Brief —
Copy each line of the entries beneath that contains the word "contact".

--- Dataset extract Enclosed Below ---

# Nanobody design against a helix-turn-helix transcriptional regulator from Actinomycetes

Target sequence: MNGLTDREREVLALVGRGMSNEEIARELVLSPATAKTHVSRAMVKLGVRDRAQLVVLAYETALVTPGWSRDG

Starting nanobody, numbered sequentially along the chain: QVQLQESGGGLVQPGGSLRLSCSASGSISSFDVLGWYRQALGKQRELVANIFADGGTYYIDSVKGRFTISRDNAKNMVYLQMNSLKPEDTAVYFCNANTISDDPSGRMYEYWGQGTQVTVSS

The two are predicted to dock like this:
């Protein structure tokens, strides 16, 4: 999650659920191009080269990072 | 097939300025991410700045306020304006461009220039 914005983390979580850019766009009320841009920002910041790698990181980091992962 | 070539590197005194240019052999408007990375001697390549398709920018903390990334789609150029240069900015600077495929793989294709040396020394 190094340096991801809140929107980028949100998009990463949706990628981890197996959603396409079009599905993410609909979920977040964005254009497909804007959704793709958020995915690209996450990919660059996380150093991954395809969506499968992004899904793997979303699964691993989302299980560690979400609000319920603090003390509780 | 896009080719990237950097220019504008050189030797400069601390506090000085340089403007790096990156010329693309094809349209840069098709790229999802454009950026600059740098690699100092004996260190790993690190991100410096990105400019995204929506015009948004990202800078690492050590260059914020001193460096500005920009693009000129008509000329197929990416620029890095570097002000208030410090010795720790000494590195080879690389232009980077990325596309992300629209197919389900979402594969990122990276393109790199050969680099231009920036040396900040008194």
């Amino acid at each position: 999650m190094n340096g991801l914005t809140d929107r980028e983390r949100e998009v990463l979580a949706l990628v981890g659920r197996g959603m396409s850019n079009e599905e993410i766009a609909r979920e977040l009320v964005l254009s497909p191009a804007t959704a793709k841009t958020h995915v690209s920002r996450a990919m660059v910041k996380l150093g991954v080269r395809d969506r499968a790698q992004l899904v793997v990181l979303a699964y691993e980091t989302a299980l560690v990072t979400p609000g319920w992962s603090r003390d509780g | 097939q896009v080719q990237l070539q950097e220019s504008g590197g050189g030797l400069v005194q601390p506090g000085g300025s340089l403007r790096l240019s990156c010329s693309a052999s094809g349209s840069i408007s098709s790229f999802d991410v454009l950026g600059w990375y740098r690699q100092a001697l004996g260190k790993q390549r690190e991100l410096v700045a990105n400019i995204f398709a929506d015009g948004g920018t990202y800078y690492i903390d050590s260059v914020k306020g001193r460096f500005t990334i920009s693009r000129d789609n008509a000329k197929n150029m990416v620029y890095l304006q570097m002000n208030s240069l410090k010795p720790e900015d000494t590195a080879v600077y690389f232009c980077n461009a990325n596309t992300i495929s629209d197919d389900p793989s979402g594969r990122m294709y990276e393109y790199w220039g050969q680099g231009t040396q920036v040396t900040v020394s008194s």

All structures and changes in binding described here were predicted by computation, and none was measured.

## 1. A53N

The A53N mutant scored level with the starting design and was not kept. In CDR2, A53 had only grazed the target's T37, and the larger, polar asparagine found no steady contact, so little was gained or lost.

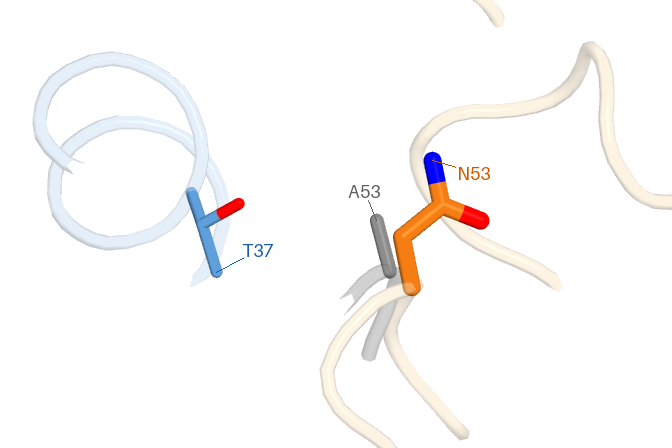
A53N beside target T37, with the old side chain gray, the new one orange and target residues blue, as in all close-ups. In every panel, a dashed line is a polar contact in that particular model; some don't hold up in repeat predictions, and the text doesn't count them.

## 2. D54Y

--- End of Enclosed Dataset extract ---

Answer box —
The A53N mutant scored level with the starting design and was not kept. In CDR2, A53 had only grazed the target's T37, and the larger, polar asparagine found no steady contact, so little was gained or lost.
A53N beside target T37, with the old side chain gray, the new one orange and target residues blue, as in all close-ups. In every panel, a dashed line is a polar contact in that particular model; some don't hold up in repeat predictions, and the text doesn't count them.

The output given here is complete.